Your goal :: Retype every record that appears below, unchanged.

Data entries ::
----------
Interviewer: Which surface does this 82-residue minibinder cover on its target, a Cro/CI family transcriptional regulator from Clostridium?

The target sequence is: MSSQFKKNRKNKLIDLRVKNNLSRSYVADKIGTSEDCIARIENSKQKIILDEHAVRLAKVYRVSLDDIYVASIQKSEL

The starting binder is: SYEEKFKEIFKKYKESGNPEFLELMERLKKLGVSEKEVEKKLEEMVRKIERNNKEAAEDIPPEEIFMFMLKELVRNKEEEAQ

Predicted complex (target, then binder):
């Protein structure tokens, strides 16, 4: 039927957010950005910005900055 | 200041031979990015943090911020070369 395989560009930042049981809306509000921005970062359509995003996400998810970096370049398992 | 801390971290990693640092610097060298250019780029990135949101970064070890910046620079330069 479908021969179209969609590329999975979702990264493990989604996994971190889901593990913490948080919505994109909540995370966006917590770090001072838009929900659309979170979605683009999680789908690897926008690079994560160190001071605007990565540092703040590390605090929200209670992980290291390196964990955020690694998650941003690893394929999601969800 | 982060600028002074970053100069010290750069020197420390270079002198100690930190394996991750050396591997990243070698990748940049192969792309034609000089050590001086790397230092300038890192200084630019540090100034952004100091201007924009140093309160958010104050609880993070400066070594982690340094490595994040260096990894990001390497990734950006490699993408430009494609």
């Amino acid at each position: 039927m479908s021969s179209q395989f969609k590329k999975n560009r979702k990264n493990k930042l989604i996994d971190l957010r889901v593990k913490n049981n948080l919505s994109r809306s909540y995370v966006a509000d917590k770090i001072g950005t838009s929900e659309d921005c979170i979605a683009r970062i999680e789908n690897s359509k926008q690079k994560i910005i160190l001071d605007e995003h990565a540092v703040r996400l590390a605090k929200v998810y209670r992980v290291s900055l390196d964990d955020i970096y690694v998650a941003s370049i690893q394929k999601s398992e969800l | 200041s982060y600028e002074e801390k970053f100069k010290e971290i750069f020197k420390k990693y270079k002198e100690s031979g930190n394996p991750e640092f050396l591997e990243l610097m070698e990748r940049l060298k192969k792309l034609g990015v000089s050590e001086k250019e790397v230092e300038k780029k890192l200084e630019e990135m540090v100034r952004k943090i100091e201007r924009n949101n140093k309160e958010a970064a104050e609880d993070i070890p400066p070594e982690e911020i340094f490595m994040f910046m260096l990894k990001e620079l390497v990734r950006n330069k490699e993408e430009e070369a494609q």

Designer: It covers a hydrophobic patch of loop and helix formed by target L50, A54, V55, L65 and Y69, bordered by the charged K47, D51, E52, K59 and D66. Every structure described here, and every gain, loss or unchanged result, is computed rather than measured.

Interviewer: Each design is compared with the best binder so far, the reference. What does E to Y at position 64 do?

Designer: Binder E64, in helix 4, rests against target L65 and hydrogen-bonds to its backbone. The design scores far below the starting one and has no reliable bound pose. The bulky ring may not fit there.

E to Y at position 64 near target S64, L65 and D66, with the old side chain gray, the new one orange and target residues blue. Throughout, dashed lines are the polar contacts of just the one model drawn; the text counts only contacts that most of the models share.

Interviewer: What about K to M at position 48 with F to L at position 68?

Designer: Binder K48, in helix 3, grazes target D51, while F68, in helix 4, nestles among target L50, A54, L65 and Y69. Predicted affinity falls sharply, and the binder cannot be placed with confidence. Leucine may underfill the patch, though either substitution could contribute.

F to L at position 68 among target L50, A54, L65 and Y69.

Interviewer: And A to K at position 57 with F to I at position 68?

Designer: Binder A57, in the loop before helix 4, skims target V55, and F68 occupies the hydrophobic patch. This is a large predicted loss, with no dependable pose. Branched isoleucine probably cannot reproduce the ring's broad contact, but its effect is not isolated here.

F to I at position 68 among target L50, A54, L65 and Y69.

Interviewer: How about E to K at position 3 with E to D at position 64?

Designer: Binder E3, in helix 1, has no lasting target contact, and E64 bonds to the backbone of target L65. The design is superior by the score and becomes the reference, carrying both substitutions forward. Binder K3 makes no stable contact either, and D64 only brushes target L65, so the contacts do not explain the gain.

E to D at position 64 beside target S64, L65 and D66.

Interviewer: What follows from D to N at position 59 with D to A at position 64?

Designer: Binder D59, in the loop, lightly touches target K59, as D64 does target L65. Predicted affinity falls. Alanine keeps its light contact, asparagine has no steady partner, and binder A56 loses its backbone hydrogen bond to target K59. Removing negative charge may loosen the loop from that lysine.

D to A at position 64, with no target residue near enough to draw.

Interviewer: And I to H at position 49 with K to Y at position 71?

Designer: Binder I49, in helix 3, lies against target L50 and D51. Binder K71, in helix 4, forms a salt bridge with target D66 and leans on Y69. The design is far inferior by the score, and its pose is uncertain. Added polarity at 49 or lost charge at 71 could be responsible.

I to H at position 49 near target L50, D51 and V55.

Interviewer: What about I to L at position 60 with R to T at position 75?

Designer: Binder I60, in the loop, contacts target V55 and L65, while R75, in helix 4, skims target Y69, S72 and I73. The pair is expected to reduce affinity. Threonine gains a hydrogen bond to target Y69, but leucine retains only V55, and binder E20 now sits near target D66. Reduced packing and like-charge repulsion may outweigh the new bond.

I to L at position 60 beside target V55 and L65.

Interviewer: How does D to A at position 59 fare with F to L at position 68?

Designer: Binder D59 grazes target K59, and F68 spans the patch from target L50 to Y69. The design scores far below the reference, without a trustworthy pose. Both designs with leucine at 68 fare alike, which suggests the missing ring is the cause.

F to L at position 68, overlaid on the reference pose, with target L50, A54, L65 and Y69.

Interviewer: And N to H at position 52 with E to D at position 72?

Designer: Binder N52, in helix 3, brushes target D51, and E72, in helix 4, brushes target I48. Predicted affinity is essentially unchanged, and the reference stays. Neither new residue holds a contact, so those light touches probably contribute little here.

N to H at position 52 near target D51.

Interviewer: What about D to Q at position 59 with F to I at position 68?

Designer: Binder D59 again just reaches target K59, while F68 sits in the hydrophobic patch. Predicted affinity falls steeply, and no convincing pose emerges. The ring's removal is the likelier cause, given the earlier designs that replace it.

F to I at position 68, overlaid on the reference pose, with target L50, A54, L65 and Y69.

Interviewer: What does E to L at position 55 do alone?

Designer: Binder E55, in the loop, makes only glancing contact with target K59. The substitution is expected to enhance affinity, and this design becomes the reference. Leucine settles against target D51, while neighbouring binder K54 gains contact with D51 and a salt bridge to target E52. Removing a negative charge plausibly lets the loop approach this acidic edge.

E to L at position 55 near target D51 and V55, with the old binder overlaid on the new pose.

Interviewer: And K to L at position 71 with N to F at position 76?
----------
Result ::
Interviewer: Which surface does this 82-residue minibinder cover on its target, a Cro/CI family transcriptional regulator from Clostridium?

The target sequence is: MSSQFKKNRKNKLIDLRVKNNLSRSYVADKIGTSEDCIARIENSKQKIILDEHAVRLAKVYRVSLDDIYVASIQKSEL

The starting binder is: SYEEKFKEIFKKYKESGNPEFLELMERLKKLGVSEKEVEKKLEEMVRKIERNNKEAAEDIPPEEIFMFMLKELVRNKEEEAQ

Predicted complex (target, then binder):
């Protein structure tokens, strides 16, 4: 039927957010950005910005900055 | 200041031979990015943090911020070369 395989560009930042049981809306509000921005970062359509995003996400998810970096370049398992 | 801390971290990693640092610097060298250019780029990135949101970064070890910046620079330069 479908021969179209969609590329999975979702990264493990989604996994971190889901593990913490948080919505994109909540995370966006917590770090001072838009929900659309979170979605683009999680789908690897926008690079994560160190001071605007990565540092703040590390605090929200209670992980290291390196964990955020690694998650941003690893394929999601969800 | 982060600028002074970053100069010290750069020197420390270079002198100690930190394996991750050396591997990243070698990748940049192969792309034609000089050590001086790397230092300038890192200084630019540090100034952004100091201007924009140093309160958010104050609880993070400066070594982690340094490595994040260096990894990001390497990734950006490699993408430009494609």
């Amino acid at each position: 039927m479908s021969s179209q395989f969609k590329k999975n560009r979702k990264n493990k930042l989604i996994d971190l957010r889901v593990k913490n049981n948080l919505s994109r809306s909540y995370v966006a509000d917590k770090i001072g950005t838009s929900e659309d921005c979170i979605a683009r970062i999680e789908n690897s359509k926008q690079k994560i910005i160190l001071d605007e995003h990565a540092v703040r996400l590390a605090k929200v998810y209670r992980v290291s900055l390196d964990d955020i970096y690694v998650a941003s370049i690893q394929k999601s398992e969800l | 200041s982060y600028e002074e801390k970053f100069k010290e971290i750069f020197k420390k990693y270079k002198e100690s031979g930190n394996p991750e640092f050396l591997e990243l610097m070698e990748r940049l060298k192969k792309l034609g990015v000089s050590e001086k250019e790397v230092e300038k780029k890192l200084e630019e990135m540090v100034r952004k943090i100091e201007r924009n949101n140093k309160e958010a970064a104050e609880d993070i070890p400066p070594e982690e911020i340094f490595m994040f910046m260096l990894k990001e620079l390497v990734r950006n330069k490699e993408e430009e070369a494609q």

Designer: It covers a hydrophobic patch of loop and helix formed by target L50, A54, V55, L65 and Y69, bordered by the charged K47, D51, E52, K59 and D66. Every structure described here, and every gain, loss or unchanged result, is computed rather than measured.

Interviewer: Each design is compared with the best binder so far, the reference. What does E to Y at position 64 do?

Designer: Binder E64, in helix 4, rests against target L65 and hydrogen-bonds to its backbone. The design scores far below the starting one and has no reliable bound pose. The bulky ring may not fit there.

E to Y at position 64 near target S64, L65 and D66, with the old side chain gray, the new one orange and target residues blue. Throughout, dashed lines are the polar contacts of just the one model drawn; the text counts only contacts that most of the models share.

Interviewer: What about K to M at position 48 with F to L at position 68?

Designer: Binder K48, in helix 3, grazes target D51, while F68, in helix 4, nestles among target L50, A54, L65 and Y69. Predicted affinity falls sharply, and the binder cannot be placed with confidence. Leucine may underfill the patch, though either substitution could contribute.

F to L at position 68 among target L50, A54, L65 and Y69.

Interviewer: And A to K at position 57 with F to I at position 68?

Designer: Binder A57, in the loop before helix 4, skims target V55, and F68 occupies the hydrophobic patch. This is a large predicted loss, with no dependable pose. Branched isoleucine probably cannot reproduce the ring's broad contact, but its effect is not isolated here.

F to I at position 68 among target L50, A54, L65 and Y69.

Interviewer: How about E to K at position 3 with E to D at position 64?

Designer: Binder E3, in helix 1, has no lasting target contact, and E64 bonds to the backbone of target L65. The design is superior by the score and becomes the reference, carrying both substitutions forward. Binder K3 makes no stable contact either, and D64 only brushes target L65, so the contacts do not explain the gain.

E to D at position 64 beside target S64, L65 and D66.

Interviewer: What follows from D to N at position 59 with D to A at position 64?

Designer: Binder D59, in the loop, lightly touches target K59, as D64 does target L65. Predicted affinity falls. Alanine keeps its light contact, asparagine has no steady partner, and binder A56 loses its backbone hydrogen bond to target K59. Removing negative charge may loosen the loop from that lysine.

D to A at position 64, with no target residue near enough to draw.

Interviewer: And I to H at position 49 with K to Y at position 71?

Designer: Binder I49, in helix 3, lies against target L50 and D51. Binder K71, in helix 4, forms a salt bridge with target D66 and leans on Y69. The design is far inferior by the score, and its pose is uncertain. Added polarity at 49 or lost charge at 71 could be responsible.

I to H at position 49 near target L50, D51 and V55.

Interviewer: What about I to L at position 60 with R to T at position 75?

Designer: Binder I60, in the loop, contacts target V55 and L65, while R75, in helix 4, skims target Y69, S72 and I73. The pair is expected to reduce affinity. Threonine gains a hydrogen bond to target Y69, but leucine retains only V55, and binder E20 now sits near target D66. Reduced packing and like-charge repulsion may outweigh the new bond.

I to L at position 60 beside target V55 and L65.

Interviewer: How does D to A at position 59 fare with F to L at position 68?

Designer: Binder D59 grazes target K59, and F68 spans the patch from target L50 to Y69. The design scores far below the reference, without a trustworthy pose. Both designs with leucine at 68 fare alike, which suggests the missing ring is the cause.

F to L at position 68, overlaid on the reference pose, with target L50, A54, L65 and Y69.

Interviewer: And N to H at position 52 with E to D at position 72?

Designer: Binder N52, in helix 3, brushes target D51, and E72, in helix 4, brushes target I48. Predicted affinity is essentially unchanged, and the reference stays. Neither new residue holds a contact, so those light touches probably contribute little here.

N to H at position 52 near target D51.

Interviewer: What about D to Q at position 59 with F to I at position 68?

Designer: Binder D59 again just reaches target K59, while F68 sits in the hydrophobic patch. Predicted affinity falls steeply, and no convincing pose emerges. The ring's removal is the likelier cause, given the earlier designs that replace it.

F to I at position 68, overlaid on the reference pose, with target L50, A54, L65 and Y69.

Interviewer: What does E to L at position 55 do alone?

Designer: Binder E55, in the loop, makes only glancing contact with target K59. The substitution is expected to enhance affinity, and this design becomes the reference. Leucine settles against target D51, while neighbouring binder K54 gains contact with D51 and a salt bridge to target E52. Removing a negative charge plausibly lets the loop approach this acidic edge.

E to L at position 55 near target D51 and V55, with the old binder overlaid on the new pose.

Interviewer: And K to L at position 71 with N to F at position 76?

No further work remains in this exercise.